A third potential change is the revival of nuclear power. Nuclear power plants release little in the way of greenhouse gases, but the social and economic costs of disasters, as dramatically shown in Fukushima disaster, are horrific. Italy, which banned further construction of nuclear plants just after the 1986 Chernobyl disaster, reversed that law in 2009. After the Fukushima accident, the German government closed its oldest reactors and pledged to shut down all nuclear reactors by 2022. But Fukushima’s impact on the future of nuclear power might well be weaker than Chernobyl’s. As of 2011, about 440 nuclear power stations were in operation in 44 different countries with 50 more in the works.

Meanwhile, evidence for manmade climate change continues to build. Data collected at thousands of meteorological stations around the world show a rapid warming trend since 1970. The summer of 2003 and the deaths of 70,000 Europeans helped convince millions that climate change was urgent. Average global temperatures of both atmosphere and oceans have continued to rise, and so do sea level and carbon dioxide concentrations in the atmosphere.

Climate change is the dominant environmental issue of our time, and as such could lead to unlikely frictions and alliances in international politics. 

Emerging powers in Asia underscore what is different about environmental history in the 21st century and much of what remains the same. The main locus of acidification has shifted to East Asia. The greatest source of carbon emissions is now China. The fastest-growing electricity grid, road network and automobile fleet are also centered in China.

At the same time, China’s rise accounts for much inertia in environmental trends. Without China’s recent contributions, the rate of CO2 emissions would have slackened. Global energy consumption growth would be less than one-third its current rate. China’s economic success is offsetting almost all the environmental success achieved elsewhere in the world in terms of CO2 reduction, SO2 reductions and air-quality improvements. 

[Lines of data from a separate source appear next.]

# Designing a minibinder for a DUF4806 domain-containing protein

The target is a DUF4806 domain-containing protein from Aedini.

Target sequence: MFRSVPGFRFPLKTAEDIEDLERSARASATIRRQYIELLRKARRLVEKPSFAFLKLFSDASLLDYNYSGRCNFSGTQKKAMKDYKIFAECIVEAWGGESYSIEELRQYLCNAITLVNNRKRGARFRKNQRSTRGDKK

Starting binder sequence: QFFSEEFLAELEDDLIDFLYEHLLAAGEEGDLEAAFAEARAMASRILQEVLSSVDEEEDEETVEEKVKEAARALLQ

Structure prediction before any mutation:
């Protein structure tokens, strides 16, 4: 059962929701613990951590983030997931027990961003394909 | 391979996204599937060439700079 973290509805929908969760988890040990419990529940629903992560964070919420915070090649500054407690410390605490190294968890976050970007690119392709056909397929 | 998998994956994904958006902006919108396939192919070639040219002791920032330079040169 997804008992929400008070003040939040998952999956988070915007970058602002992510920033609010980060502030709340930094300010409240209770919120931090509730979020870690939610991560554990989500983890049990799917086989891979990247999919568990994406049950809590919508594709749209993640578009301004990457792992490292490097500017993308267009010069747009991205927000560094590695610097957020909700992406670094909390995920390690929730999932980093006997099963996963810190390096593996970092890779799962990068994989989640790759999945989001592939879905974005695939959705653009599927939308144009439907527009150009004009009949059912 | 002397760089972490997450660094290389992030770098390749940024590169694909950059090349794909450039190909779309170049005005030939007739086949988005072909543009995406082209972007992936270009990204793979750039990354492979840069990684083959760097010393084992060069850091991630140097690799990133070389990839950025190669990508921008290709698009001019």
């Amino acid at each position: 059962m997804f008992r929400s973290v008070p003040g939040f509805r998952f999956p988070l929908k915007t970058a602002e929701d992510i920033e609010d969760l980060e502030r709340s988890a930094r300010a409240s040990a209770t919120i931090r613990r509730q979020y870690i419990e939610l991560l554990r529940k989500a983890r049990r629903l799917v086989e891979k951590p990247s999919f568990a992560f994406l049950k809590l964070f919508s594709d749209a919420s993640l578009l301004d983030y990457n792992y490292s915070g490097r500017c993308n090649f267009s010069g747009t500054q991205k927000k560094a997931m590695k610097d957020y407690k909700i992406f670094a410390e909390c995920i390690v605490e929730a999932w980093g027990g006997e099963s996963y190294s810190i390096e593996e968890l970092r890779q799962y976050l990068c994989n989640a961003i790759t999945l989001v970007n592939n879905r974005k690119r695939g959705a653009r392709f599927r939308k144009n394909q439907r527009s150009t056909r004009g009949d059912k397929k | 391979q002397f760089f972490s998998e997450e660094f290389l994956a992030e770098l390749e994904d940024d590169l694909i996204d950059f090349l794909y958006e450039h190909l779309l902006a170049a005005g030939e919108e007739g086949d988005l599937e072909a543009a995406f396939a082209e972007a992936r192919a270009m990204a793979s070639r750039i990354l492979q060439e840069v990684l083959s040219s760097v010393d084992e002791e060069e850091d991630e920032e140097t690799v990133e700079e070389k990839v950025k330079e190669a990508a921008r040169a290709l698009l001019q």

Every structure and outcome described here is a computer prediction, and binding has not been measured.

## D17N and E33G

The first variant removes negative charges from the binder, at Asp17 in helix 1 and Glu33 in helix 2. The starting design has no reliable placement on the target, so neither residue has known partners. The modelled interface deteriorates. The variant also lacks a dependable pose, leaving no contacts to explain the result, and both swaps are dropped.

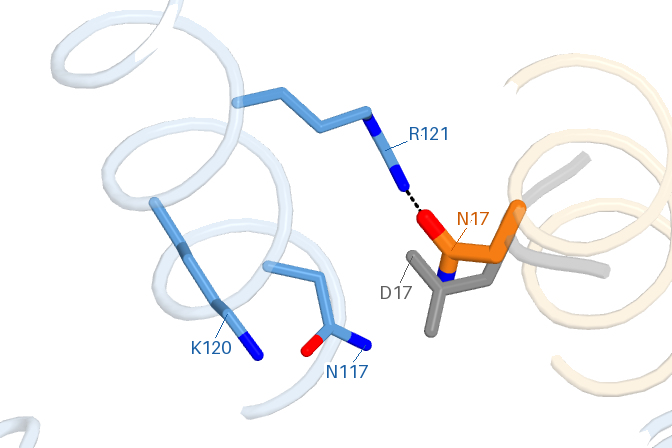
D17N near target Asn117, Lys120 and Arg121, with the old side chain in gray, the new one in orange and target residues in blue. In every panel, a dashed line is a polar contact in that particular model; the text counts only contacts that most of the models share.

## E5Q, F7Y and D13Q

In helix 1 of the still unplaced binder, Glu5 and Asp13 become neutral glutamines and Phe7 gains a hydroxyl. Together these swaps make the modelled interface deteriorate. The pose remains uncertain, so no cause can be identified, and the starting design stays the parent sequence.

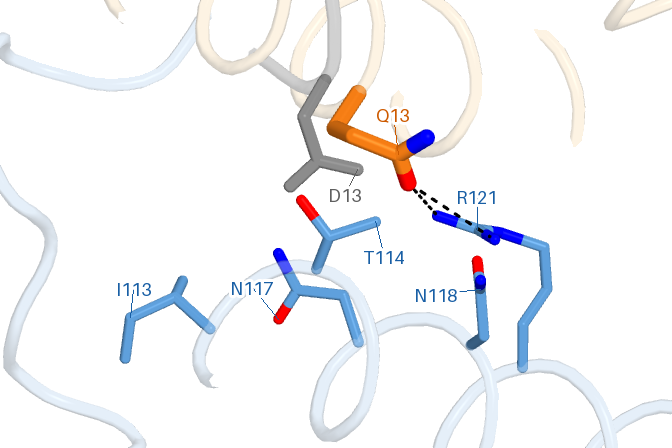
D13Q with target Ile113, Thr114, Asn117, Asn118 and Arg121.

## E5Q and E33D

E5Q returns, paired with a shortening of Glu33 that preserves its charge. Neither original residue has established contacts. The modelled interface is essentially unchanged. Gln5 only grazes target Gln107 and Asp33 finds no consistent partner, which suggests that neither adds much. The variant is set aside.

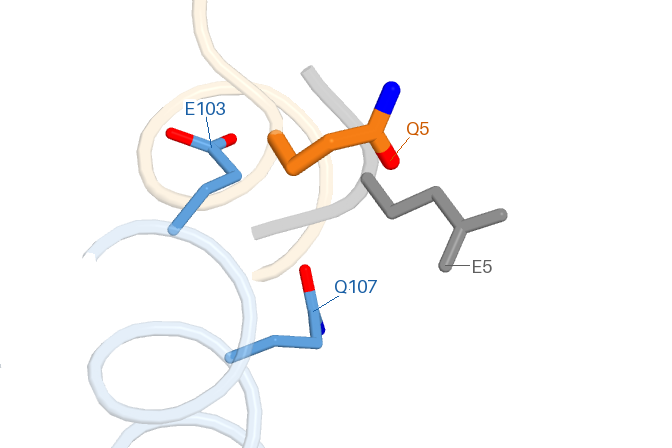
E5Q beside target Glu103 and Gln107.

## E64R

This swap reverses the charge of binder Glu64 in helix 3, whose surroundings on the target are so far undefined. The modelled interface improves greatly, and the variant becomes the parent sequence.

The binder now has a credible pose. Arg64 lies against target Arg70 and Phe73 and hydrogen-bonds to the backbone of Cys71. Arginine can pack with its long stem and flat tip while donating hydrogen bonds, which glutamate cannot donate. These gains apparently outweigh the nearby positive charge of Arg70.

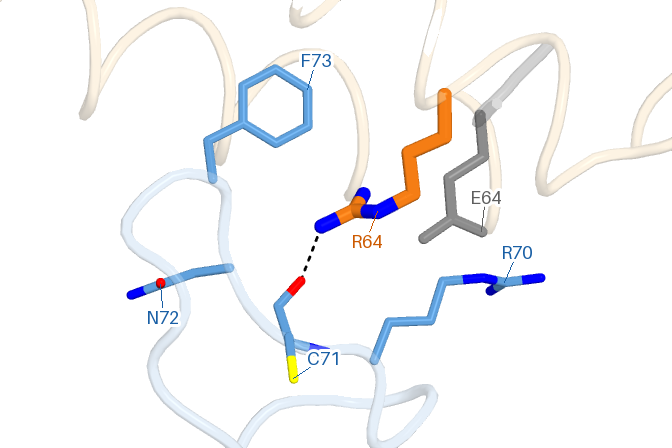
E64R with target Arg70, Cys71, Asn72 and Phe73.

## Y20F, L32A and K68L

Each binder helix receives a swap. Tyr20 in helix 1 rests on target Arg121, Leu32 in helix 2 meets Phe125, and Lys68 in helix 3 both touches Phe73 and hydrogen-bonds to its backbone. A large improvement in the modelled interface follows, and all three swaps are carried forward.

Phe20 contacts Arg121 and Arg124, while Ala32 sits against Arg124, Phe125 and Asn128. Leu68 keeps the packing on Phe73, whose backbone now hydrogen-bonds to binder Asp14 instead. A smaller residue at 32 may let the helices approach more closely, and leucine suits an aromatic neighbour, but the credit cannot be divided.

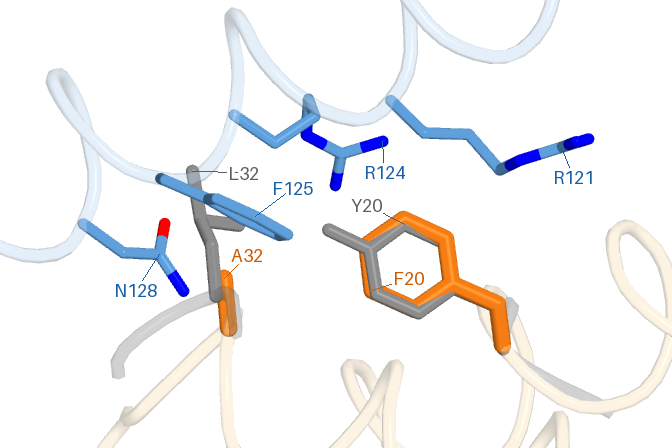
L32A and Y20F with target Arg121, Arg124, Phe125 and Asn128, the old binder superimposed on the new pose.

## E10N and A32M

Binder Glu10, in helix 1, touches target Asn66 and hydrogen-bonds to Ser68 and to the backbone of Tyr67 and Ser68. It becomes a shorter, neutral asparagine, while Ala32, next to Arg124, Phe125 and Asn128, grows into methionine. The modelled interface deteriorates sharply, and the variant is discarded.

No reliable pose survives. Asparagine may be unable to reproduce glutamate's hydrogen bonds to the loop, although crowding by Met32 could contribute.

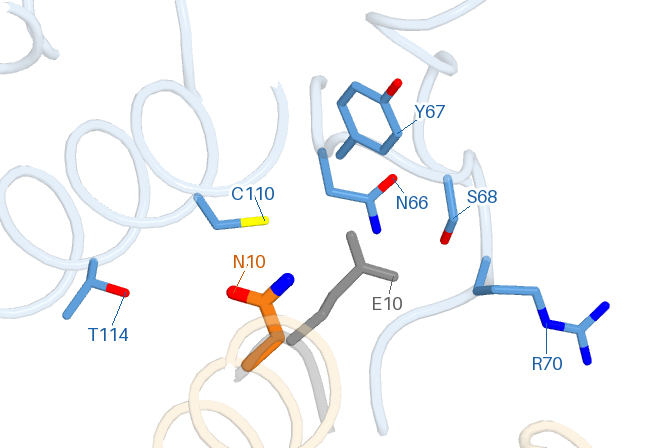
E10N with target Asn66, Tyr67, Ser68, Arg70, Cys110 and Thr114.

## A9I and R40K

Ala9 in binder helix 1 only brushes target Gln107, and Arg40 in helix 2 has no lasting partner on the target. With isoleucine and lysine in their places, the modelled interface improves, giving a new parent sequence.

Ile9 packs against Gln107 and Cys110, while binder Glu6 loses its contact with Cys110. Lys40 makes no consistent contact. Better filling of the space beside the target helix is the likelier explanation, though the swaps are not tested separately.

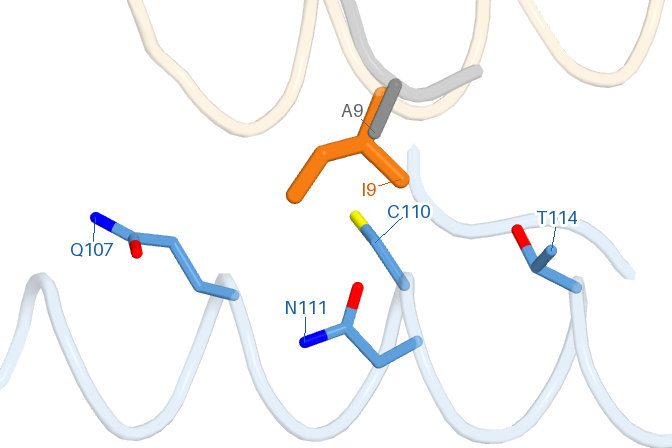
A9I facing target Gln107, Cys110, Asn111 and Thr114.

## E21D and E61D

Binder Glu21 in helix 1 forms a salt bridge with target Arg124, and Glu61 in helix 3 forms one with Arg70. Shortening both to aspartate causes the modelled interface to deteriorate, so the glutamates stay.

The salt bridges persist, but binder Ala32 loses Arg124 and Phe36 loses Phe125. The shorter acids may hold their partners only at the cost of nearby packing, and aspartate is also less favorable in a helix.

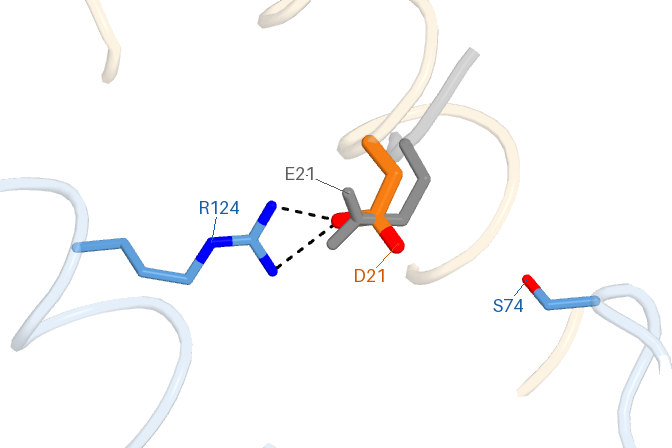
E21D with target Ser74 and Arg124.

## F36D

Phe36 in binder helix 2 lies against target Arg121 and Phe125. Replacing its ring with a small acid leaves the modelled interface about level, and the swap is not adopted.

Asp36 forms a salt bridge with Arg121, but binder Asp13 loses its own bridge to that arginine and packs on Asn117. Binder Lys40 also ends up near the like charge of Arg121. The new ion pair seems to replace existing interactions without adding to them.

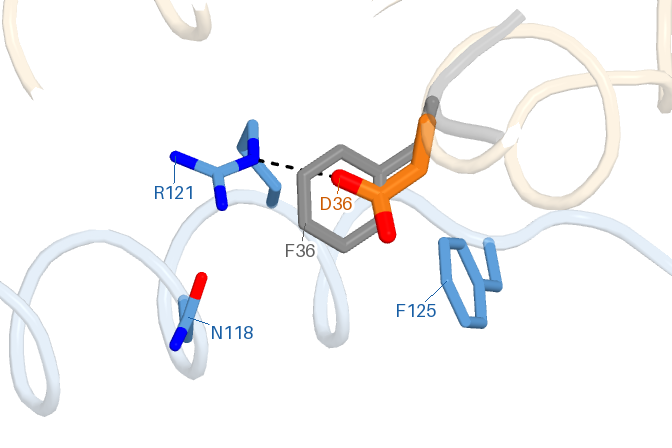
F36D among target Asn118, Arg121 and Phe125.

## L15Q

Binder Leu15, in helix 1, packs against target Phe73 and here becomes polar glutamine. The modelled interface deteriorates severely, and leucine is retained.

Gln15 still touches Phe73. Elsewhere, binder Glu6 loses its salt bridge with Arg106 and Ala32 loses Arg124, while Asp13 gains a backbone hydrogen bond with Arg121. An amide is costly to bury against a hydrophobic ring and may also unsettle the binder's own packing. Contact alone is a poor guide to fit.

A decade ago, it would have been possible, if extraordinary, for China to opt for another path, one that did not require wholehearted commitment to fossil fuels. Despite China’s notable investments in hydro, nuclear and solar power, the evidence is clear that China has chosen the same path as the countries that industrialized in the 19th century. China’s voracious appetite for energy has had little impact on the world’s energy mix, except to raise the profile of coal. Fossil fuels account for 77 percent of the world’s energy use. As China commits to fossil fuels, the globe will find it harder to choose a new path, however urgent that may become. 

The most important decisions for the environmental history of the 21st century will be made not in Durban, but in Beijing, if they haven’t already been made.


 

J.R. McNeill is professor of history and university professor at Georgetown University. His most recent book is “Mosquito Empires: War and Ecology in the Greater Caribbean, 1620-1914” (Cambridge University Press, 2010).